What It Is (posts below left; rate sheet, client list, other stuff below right)

My name is Bob Land. I am a full-time freelance editor and proofreader, and occasional indexer. This blog is my website.

You'll find my rate sheet and client list here, as well as musings on the life of a freelancer; editing, proofreading, and indexing concerns and issues; my ongoing battles with books and production; and the occasional personal revelation.

Feel free to contact me directly with additional questions: landondemand@gmail.com.

Thanks for visiting. Leave me a comment. Come back often.

Friday, July 6, 2007

Completing the Unholy Triumvirate: Indexing

For Cajun cooks, the holy trinity is green peppers, onion, and celery . . . the basis of a good roux.

In the world of this freelancer, the (un)holy trinity is editing, proofreading, and indexing . . . the basis of any good mortgage payment.

I've covered the first two; now for a few words (of many to come) on indexing.

When I started indexing, it seemed kind of fun. Like an impressionist or pointillist work, you have a ton of little elements that when sorted or arranged properly create a valuable whole. Some readers may wonder how any task as tedious-seeming as writing an index can be fun. Well, trust me, I wonder how household repairs or building furniture can be fun. I spent eight months in eighth-grade wood shop, and a good day for me was creating sawdust. I eventually constructed a two-shelf bookshelf that listed permanently to port. It would have looked right at home in Pisa.

Computers don't write indexes on their own, any more than they write books on their own. A computer is a tool for writing an index, not a substitute for the human element. I tell authors who want to be "good authors" for a publishing company to treat their computers like typewriters with memory: don't design your manuscripts in Word.
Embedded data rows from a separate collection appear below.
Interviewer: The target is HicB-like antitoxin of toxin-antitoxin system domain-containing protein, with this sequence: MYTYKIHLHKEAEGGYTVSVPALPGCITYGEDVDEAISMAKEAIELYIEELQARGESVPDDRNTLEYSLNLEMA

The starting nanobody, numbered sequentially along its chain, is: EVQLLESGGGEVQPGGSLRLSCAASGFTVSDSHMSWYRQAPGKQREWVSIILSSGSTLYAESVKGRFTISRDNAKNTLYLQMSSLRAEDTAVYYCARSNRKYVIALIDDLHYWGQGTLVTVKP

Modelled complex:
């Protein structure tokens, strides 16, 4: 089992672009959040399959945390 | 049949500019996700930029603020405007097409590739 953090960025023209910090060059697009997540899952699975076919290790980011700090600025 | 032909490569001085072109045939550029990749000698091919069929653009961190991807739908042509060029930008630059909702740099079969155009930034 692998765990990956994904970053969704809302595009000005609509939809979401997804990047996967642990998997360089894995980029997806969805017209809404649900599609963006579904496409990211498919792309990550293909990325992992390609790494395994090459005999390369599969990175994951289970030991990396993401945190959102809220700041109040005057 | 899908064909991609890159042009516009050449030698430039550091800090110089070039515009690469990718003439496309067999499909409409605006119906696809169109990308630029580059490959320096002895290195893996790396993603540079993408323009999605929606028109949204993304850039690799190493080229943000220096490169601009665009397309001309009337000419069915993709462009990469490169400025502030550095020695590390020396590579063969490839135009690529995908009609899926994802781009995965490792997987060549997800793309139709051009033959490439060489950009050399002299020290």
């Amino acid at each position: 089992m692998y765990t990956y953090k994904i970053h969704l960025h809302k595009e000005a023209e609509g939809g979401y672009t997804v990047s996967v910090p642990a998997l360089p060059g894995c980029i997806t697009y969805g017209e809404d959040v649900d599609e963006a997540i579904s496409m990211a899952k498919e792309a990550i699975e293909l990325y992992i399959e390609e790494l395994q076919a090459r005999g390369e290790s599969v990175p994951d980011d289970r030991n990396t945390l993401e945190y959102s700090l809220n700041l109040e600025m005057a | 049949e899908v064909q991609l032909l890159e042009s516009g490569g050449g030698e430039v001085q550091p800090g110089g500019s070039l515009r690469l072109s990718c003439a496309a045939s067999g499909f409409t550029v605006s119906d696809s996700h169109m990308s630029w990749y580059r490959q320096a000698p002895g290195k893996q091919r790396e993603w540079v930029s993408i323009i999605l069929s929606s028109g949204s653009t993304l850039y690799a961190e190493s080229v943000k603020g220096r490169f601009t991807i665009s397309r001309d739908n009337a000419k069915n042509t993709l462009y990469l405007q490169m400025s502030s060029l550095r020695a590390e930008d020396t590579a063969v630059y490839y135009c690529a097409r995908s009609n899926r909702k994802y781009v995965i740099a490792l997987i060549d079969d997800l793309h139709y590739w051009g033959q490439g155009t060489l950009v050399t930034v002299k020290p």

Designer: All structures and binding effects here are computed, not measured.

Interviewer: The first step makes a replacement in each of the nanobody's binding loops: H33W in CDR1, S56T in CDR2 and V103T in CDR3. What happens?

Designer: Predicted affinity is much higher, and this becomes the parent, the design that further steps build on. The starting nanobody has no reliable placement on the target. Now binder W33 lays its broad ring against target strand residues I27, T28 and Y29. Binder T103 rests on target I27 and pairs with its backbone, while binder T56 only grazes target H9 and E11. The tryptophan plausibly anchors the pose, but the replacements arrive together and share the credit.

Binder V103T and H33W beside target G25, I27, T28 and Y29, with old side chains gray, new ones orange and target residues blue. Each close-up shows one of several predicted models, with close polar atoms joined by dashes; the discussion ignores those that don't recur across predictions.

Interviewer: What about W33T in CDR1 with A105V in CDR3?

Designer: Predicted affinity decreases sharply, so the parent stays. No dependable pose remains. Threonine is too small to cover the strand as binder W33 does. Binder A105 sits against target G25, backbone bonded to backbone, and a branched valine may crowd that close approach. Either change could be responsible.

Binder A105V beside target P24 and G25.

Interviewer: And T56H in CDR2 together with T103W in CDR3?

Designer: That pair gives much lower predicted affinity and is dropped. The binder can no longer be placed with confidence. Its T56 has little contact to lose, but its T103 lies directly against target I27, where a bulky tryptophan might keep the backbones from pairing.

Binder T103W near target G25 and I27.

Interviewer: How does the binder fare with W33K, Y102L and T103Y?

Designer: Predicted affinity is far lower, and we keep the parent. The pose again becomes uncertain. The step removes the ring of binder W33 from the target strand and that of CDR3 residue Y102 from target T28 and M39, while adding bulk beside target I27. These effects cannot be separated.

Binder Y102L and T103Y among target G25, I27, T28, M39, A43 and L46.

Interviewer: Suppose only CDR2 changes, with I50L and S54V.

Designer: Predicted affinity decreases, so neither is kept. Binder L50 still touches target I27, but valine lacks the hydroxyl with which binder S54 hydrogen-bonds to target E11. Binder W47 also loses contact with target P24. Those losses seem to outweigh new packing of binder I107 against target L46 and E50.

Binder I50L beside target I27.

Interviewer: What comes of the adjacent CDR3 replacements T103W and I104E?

For indexing, I treat a Word document like index cards with a sort feature. I index the old-fashioned way; I've just eliminated the index cards.

To index a book, I sit down with the pages next to my computer. I read a little, and compose an entry. I read a little, and compose an entry. There are tricks to entering this information so that it mostly sorts at the end of the task, and then there are tricks to doing subentries. All this was learned via trial and error; there may be better ways to do it. This approach works for me.
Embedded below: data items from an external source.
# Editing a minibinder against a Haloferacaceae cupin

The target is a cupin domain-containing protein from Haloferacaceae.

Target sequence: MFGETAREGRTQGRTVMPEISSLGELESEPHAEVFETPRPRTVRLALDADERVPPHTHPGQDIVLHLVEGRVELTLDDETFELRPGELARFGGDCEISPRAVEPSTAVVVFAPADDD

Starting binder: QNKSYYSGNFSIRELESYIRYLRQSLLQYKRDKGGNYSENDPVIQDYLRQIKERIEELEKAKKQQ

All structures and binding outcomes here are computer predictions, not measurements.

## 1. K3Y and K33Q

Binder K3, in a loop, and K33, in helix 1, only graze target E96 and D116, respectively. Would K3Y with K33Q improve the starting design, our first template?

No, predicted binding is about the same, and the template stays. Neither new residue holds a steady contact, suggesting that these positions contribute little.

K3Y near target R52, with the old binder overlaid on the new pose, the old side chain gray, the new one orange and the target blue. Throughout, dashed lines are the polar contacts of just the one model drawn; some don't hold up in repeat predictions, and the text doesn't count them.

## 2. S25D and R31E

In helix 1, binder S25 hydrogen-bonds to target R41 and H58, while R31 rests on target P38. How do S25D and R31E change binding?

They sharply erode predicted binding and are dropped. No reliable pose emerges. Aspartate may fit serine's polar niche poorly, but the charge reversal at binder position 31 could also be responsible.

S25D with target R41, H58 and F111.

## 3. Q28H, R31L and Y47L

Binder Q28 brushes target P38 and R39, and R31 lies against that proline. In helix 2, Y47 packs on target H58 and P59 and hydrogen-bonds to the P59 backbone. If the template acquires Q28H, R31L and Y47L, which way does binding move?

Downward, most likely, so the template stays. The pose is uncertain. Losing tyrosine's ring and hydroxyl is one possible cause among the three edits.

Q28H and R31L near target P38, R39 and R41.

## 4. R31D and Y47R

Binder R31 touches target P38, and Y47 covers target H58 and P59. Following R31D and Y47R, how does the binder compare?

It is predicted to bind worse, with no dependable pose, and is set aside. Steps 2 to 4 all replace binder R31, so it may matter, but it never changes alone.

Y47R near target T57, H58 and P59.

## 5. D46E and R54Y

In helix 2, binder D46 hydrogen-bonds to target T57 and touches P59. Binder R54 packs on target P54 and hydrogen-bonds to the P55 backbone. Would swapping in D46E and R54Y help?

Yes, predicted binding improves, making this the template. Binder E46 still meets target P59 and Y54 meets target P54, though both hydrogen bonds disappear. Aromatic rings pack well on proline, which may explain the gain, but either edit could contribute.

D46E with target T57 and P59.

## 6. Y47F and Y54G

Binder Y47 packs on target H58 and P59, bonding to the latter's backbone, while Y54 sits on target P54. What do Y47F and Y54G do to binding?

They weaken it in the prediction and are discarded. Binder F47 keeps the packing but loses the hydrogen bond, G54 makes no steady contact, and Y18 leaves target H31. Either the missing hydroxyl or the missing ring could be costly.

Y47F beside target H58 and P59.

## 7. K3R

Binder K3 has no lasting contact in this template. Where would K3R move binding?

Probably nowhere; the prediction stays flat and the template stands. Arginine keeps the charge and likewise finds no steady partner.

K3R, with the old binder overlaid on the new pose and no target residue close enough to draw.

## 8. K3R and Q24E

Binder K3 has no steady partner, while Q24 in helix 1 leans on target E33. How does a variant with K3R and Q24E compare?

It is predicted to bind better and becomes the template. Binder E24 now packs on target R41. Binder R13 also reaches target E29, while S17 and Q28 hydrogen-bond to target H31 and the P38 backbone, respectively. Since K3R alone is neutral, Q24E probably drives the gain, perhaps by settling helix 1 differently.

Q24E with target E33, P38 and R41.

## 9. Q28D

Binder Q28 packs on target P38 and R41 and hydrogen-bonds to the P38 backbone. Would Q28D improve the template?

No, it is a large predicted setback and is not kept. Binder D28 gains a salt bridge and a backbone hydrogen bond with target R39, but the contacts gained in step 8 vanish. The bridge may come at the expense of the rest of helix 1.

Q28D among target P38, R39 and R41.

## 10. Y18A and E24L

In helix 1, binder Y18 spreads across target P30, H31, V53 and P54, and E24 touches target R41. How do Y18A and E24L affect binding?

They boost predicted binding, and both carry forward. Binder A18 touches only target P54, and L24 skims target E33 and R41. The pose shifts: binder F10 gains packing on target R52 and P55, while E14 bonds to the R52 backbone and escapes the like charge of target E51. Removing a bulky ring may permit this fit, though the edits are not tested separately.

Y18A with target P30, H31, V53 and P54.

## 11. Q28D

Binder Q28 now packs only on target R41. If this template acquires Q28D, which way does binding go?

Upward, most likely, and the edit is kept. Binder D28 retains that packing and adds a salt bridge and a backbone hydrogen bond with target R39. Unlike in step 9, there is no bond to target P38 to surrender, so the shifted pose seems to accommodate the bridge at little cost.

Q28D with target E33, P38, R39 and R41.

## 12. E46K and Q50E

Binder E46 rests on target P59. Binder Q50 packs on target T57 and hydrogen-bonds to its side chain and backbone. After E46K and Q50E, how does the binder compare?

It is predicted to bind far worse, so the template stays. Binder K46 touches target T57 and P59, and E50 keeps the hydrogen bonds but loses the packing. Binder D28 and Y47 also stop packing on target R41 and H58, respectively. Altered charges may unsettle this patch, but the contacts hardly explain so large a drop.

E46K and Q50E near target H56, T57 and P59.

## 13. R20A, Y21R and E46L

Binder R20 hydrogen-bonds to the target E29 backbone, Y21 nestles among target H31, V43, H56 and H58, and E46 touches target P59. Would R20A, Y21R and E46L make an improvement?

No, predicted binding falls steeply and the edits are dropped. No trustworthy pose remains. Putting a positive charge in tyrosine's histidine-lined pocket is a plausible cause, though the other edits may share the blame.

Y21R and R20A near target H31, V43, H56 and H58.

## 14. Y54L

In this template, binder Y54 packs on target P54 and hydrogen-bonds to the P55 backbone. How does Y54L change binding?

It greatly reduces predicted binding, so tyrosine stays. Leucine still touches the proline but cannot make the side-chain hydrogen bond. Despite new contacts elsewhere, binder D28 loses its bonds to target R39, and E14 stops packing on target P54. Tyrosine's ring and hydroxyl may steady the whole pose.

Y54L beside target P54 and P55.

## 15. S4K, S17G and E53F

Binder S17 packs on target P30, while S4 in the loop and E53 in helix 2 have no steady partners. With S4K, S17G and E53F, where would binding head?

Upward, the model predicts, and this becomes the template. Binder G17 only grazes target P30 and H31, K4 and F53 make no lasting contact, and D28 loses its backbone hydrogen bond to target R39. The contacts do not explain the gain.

As far as I'm concerned, the best indexers I know have never bragged about what software they have. They don't have indexing software.
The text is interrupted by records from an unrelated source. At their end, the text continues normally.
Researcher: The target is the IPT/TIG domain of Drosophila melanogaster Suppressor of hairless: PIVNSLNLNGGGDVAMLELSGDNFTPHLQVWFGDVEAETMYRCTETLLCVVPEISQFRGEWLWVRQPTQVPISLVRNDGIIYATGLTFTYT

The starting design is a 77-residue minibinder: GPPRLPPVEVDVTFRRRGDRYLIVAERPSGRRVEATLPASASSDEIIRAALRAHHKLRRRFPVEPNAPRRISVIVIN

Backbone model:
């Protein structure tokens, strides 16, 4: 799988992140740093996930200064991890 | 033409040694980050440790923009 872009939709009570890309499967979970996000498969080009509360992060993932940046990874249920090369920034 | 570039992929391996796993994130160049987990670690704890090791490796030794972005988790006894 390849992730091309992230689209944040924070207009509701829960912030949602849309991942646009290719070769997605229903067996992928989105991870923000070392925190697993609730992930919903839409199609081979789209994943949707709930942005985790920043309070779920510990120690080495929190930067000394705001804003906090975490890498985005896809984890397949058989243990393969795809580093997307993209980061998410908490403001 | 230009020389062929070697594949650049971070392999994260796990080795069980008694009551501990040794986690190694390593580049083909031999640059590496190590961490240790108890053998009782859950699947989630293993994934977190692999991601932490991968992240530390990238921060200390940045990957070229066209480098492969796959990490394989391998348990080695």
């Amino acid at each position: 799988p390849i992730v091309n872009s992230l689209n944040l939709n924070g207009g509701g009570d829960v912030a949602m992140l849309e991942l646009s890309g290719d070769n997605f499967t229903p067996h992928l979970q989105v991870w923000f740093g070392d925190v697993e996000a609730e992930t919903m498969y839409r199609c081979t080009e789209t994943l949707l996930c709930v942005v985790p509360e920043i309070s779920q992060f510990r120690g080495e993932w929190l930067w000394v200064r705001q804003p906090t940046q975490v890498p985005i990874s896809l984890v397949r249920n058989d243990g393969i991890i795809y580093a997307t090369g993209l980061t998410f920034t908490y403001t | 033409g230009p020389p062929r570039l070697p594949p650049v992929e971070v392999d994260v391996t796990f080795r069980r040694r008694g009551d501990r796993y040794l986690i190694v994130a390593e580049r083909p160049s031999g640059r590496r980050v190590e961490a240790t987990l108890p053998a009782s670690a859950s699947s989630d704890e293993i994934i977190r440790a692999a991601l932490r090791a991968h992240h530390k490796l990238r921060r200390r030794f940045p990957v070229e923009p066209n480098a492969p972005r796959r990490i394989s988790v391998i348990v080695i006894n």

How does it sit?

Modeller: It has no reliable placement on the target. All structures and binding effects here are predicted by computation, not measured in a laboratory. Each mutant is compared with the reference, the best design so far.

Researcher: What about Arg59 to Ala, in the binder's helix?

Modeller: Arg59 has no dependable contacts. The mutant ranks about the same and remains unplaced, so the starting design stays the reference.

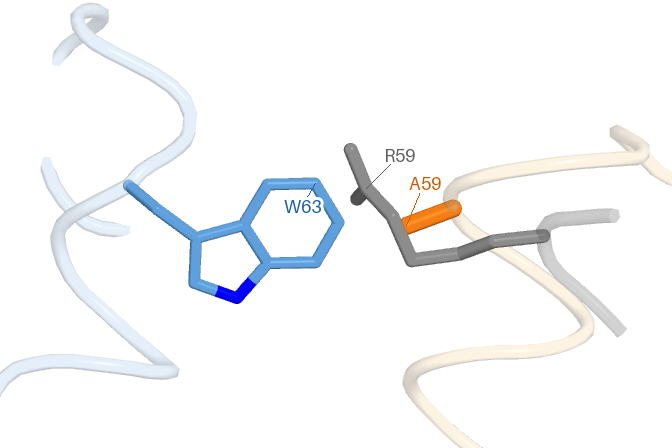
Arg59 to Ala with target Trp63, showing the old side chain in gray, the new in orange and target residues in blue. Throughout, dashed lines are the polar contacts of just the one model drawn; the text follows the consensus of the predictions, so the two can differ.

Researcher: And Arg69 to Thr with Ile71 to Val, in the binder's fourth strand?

(My favorite line from Sunset Blvd.: "We didn't need dialogue. We had faces!")

If you're hiring an indexer and within the first 15 minutes of explaining why s/he should be working for you, you hear about their great software, politely say your car just blew up or the extraterrestrials just landed in your kitchen again, and you need to get off the phone.

I'll talk more another time about the great indexing mystery: how to index a book when you don't understand a word of it. Because of my client base (another topic for the future), it happens all the time.

1 comment:

moi said...

I took an indexing course once. I still have the text, the materials, the workbooks, etc., starting at me from my office bookshelf. What they are saying to me is this: "You wimp." Is there anything more ding dang difficult than indexing? If so, I'd like to know. And, yes, I'd like an "Indexing in Five Bazillion Easy Steps" lesson, please.